> [DATASET EXTRACT]
------------------------------------------------------------

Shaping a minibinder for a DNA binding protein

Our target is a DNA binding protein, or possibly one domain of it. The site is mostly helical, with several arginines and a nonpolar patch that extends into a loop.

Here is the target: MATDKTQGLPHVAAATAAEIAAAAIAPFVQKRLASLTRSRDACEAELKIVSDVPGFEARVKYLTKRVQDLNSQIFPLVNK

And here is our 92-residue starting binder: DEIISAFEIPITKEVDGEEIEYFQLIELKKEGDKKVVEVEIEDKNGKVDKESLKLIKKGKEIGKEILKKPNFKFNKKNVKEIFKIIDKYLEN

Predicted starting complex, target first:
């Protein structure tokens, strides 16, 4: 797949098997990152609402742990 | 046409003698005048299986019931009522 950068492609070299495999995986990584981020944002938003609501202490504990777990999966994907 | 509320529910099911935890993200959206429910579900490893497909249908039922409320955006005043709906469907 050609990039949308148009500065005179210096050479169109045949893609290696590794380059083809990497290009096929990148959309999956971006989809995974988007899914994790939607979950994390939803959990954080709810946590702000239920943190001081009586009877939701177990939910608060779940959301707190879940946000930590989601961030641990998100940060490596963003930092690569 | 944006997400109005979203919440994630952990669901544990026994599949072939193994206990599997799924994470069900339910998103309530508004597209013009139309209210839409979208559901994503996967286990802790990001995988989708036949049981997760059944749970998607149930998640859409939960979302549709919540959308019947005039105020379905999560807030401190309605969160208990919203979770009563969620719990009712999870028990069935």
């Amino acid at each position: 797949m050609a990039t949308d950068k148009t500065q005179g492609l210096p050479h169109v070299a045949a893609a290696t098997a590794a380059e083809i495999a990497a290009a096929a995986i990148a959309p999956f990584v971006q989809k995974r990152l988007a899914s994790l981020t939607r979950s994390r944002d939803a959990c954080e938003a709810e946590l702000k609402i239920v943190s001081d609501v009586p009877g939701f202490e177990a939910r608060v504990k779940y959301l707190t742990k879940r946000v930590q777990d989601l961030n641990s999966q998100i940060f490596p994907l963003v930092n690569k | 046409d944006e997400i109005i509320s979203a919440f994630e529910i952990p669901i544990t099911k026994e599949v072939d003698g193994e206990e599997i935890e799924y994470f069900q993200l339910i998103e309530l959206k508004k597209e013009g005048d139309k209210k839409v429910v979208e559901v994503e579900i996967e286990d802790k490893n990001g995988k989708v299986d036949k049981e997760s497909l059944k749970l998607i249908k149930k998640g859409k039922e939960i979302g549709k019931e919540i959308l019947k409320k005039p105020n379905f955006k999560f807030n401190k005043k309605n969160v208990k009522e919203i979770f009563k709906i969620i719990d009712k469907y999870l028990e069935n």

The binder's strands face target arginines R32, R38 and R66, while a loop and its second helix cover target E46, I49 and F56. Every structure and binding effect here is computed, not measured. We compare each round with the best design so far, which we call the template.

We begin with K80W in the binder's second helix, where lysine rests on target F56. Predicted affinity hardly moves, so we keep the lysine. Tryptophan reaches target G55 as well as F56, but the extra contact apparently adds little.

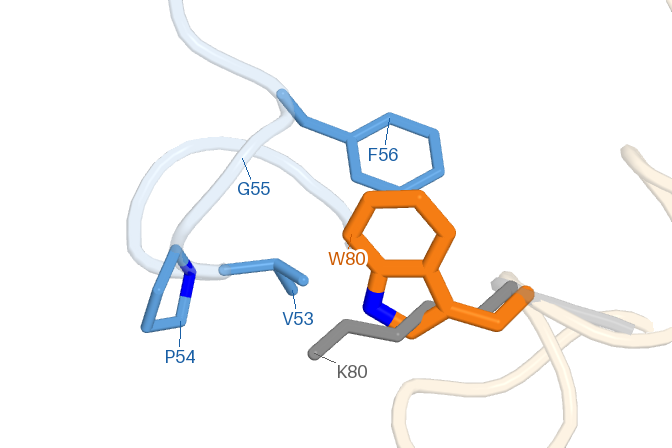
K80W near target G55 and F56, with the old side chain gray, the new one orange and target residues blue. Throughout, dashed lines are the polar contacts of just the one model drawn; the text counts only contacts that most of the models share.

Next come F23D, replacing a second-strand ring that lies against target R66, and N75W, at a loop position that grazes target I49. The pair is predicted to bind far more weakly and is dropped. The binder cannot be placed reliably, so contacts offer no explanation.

------------------------------------------------------------

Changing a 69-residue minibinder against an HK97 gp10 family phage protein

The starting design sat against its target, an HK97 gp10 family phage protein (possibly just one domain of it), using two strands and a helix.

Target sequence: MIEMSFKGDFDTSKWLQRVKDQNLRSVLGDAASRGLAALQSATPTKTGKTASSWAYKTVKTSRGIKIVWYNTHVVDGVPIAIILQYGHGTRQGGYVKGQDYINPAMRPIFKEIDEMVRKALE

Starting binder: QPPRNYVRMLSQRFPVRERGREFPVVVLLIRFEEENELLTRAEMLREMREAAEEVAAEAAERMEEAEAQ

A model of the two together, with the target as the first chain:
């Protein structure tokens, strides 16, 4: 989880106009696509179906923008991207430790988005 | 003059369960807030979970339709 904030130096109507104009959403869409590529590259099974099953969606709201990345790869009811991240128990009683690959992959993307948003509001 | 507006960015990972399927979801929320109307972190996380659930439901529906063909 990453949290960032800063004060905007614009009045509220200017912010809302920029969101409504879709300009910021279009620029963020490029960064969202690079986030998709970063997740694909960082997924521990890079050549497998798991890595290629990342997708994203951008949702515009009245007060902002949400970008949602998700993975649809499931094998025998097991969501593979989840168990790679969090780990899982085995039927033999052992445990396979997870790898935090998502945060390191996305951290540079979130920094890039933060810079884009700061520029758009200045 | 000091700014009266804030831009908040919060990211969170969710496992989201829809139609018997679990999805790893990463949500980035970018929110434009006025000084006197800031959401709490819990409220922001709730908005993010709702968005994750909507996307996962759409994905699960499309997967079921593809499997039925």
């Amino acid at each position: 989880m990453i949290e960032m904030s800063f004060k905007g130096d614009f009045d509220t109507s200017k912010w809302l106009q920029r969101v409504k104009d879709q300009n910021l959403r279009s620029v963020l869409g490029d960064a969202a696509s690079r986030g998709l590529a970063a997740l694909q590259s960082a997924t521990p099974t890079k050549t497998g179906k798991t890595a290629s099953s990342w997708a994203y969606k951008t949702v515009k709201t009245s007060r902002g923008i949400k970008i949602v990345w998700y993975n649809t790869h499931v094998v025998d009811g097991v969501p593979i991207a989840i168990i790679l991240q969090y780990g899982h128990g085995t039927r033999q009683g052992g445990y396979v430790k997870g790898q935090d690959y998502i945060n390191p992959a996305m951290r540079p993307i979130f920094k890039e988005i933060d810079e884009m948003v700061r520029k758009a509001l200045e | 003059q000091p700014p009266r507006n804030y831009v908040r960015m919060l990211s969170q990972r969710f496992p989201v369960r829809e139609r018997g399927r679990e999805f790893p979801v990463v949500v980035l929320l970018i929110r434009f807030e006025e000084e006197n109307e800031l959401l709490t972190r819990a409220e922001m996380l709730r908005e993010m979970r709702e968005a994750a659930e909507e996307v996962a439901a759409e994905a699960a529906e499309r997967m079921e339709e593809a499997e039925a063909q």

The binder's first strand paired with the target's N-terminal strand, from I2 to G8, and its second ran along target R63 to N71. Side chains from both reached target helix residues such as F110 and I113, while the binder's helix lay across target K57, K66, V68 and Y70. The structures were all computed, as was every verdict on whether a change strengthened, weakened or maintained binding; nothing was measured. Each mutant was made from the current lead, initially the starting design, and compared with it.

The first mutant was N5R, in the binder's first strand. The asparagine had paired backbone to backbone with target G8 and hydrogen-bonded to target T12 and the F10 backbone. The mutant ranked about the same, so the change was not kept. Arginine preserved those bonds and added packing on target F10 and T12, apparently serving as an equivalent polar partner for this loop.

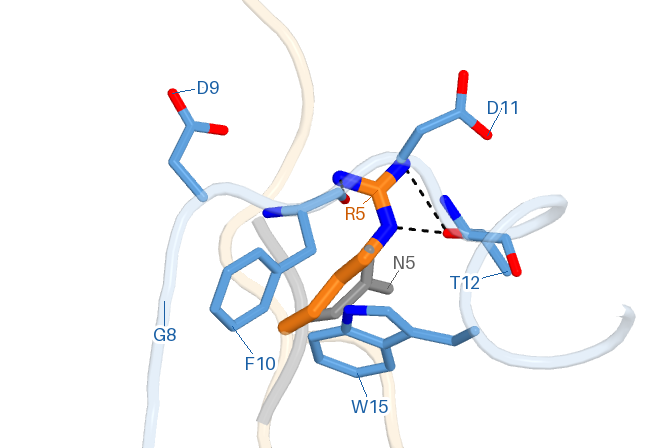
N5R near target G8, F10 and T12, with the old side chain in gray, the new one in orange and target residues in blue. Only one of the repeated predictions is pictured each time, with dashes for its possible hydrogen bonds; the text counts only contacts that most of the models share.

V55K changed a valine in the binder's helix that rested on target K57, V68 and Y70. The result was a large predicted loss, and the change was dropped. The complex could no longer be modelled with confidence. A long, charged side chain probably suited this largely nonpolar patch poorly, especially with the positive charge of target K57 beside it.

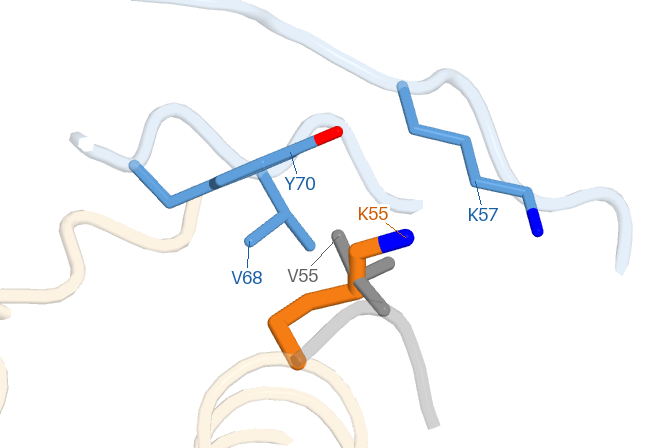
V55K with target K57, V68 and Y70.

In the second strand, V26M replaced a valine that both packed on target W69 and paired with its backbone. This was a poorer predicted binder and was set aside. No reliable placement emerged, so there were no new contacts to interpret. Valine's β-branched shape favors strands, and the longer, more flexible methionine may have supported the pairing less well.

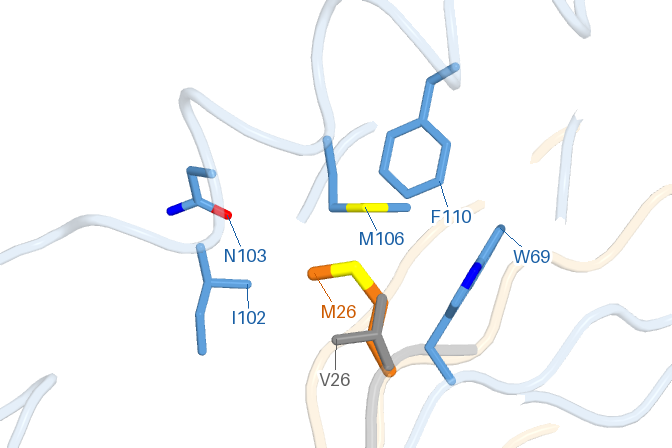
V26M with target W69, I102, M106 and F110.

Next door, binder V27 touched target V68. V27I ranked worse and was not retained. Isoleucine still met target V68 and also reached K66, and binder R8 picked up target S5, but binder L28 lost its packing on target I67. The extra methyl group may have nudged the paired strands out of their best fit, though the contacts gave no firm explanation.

------------------------------------------------------------

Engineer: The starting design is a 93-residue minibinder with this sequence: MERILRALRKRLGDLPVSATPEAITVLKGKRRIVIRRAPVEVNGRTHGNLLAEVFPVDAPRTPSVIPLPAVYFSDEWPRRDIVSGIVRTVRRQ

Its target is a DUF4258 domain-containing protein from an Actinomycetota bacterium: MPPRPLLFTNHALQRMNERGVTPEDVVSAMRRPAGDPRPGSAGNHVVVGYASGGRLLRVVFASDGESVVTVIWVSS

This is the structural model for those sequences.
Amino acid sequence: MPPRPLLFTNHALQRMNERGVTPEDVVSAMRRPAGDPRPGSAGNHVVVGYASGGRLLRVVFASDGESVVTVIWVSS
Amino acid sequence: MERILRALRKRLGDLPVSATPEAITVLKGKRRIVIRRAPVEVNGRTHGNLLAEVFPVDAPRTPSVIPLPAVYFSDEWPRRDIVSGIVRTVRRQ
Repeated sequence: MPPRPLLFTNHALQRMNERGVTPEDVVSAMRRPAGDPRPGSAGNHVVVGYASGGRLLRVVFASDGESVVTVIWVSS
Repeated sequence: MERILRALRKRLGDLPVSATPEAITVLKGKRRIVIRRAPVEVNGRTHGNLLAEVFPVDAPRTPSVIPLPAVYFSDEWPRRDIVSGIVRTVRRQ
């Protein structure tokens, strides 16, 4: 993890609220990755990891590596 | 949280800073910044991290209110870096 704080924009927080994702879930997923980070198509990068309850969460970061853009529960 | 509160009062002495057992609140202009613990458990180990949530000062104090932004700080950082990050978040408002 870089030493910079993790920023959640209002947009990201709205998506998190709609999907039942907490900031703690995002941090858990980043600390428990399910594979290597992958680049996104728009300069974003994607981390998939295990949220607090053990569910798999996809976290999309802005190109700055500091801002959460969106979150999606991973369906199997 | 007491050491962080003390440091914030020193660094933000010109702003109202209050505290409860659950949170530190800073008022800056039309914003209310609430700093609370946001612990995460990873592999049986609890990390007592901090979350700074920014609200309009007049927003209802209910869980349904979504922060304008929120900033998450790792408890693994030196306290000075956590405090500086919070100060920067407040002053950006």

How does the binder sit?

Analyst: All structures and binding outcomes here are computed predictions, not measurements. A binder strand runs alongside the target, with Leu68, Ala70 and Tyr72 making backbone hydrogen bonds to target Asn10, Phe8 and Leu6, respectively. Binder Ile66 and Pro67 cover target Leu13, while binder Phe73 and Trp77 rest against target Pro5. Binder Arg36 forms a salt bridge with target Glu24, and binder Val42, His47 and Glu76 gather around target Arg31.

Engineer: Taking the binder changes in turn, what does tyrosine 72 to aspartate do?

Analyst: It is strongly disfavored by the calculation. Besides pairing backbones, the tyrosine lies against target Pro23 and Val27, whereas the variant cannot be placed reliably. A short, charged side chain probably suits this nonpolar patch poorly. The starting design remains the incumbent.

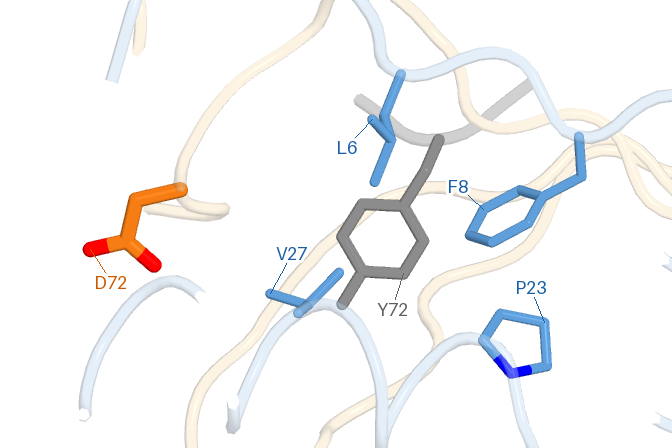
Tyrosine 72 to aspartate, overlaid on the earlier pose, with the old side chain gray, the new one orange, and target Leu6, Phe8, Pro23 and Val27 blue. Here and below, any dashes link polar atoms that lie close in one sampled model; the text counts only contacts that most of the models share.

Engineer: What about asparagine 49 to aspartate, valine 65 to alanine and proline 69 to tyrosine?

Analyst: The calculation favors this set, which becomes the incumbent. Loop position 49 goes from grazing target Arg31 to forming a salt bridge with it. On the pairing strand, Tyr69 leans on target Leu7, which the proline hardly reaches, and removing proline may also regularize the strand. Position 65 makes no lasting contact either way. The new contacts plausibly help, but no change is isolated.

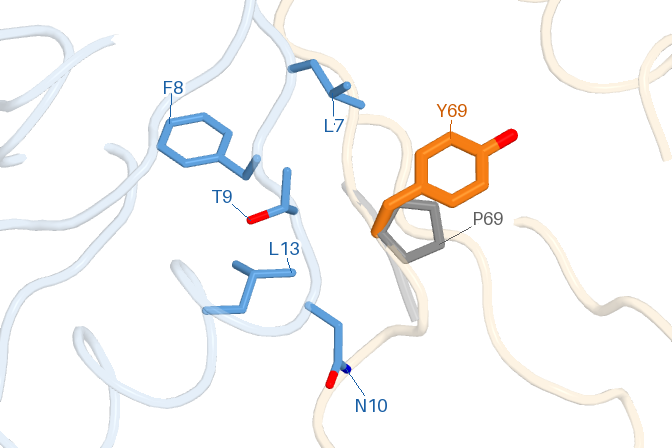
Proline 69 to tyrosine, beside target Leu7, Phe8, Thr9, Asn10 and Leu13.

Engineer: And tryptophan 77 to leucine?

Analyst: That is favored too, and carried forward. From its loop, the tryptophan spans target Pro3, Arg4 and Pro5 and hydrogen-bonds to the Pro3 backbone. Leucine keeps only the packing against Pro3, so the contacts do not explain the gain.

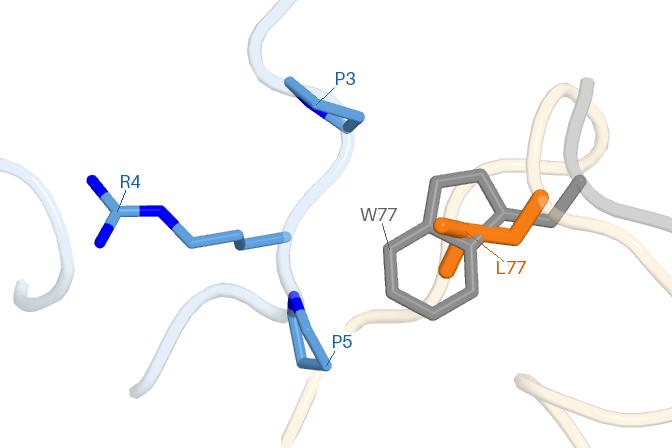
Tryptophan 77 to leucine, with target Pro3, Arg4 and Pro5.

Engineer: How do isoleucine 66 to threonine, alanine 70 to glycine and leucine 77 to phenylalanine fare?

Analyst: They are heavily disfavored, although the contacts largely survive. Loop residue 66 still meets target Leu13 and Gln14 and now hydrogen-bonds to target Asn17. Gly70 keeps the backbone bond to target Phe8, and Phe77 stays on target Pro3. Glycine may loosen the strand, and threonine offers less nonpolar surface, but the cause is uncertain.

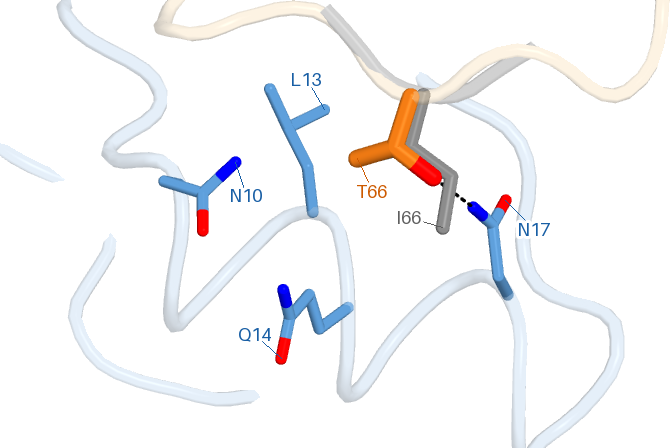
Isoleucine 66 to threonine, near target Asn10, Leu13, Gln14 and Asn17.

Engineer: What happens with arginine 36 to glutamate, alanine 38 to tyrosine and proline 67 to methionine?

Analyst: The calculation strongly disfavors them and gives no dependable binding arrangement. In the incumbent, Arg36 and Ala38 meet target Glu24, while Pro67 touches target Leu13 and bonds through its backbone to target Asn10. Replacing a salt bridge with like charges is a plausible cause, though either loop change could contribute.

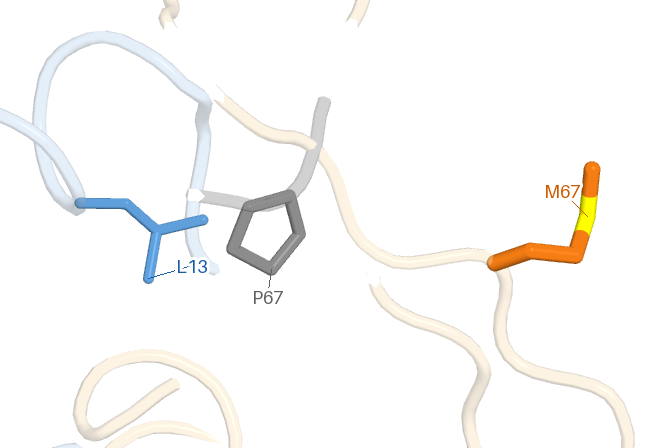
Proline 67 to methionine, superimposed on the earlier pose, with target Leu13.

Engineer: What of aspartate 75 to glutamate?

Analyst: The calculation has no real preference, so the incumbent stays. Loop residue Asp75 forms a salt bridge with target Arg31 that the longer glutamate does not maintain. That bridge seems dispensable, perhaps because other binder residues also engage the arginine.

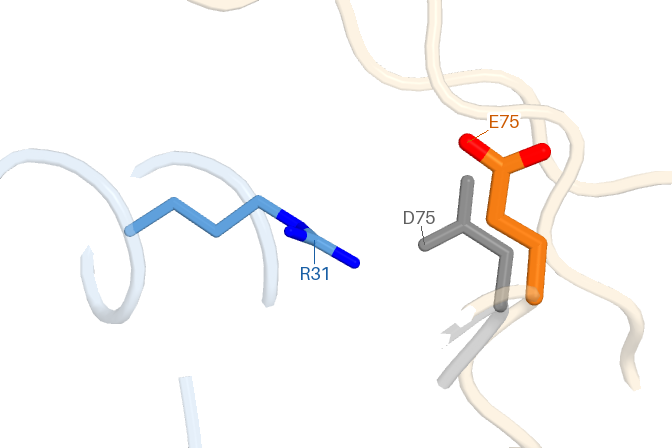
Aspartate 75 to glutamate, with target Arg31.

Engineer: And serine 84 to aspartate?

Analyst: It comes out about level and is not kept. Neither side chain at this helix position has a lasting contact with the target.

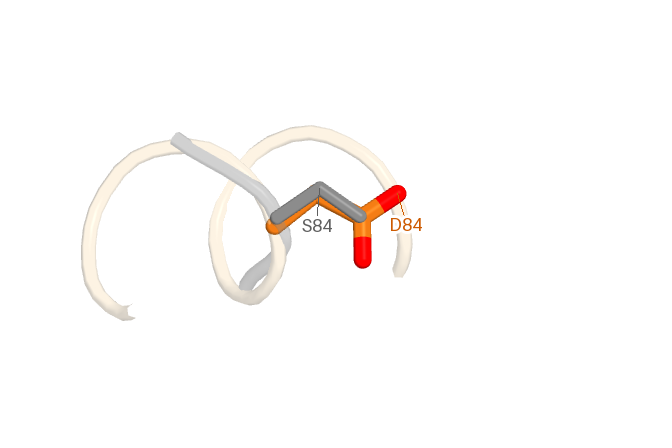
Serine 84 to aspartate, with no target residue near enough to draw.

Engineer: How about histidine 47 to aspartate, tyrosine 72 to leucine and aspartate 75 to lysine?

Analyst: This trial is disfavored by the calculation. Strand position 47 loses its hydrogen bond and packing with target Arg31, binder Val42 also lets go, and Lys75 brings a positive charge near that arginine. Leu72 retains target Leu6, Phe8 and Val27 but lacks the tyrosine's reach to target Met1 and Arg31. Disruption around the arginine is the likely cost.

------------------------------------------------------------

Print nothing except the lines above from the one containing "N5R near target" down to the one containing "V26M with target W69, I102, M106 and F110.", both included, exactly as written and free of pictures.

> [TASK RESULT]
N5R near target G8, F10 and T12, with the old side chain in gray, the new one in orange and target residues in blue. Only one of the repeated predictions is pictured each time, with dashes for its possible hydrogen bonds; the text counts only contacts that most of the models share.

V55K changed a valine in the binder's helix that rested on target K57, V68 and Y70. The result was a large predicted loss, and the change was dropped. The complex could no longer be modelled with confidence. A long, charged side chain probably suited this largely nonpolar patch poorly, especially with the positive charge of target K57 beside it.

V55K with target K57, V68 and Y70.

In the second strand, V26M replaced a valine that both packed on target W69 and paired with its backbone. This was a poorer predicted binder and was set aside. No reliable placement emerged, so there were no new contacts to interpret. Valine's β-branched shape favors strands, and the longer, more flexible methionine may have supported the pairing less well.

V26M with target W69, I102, M106 and F110.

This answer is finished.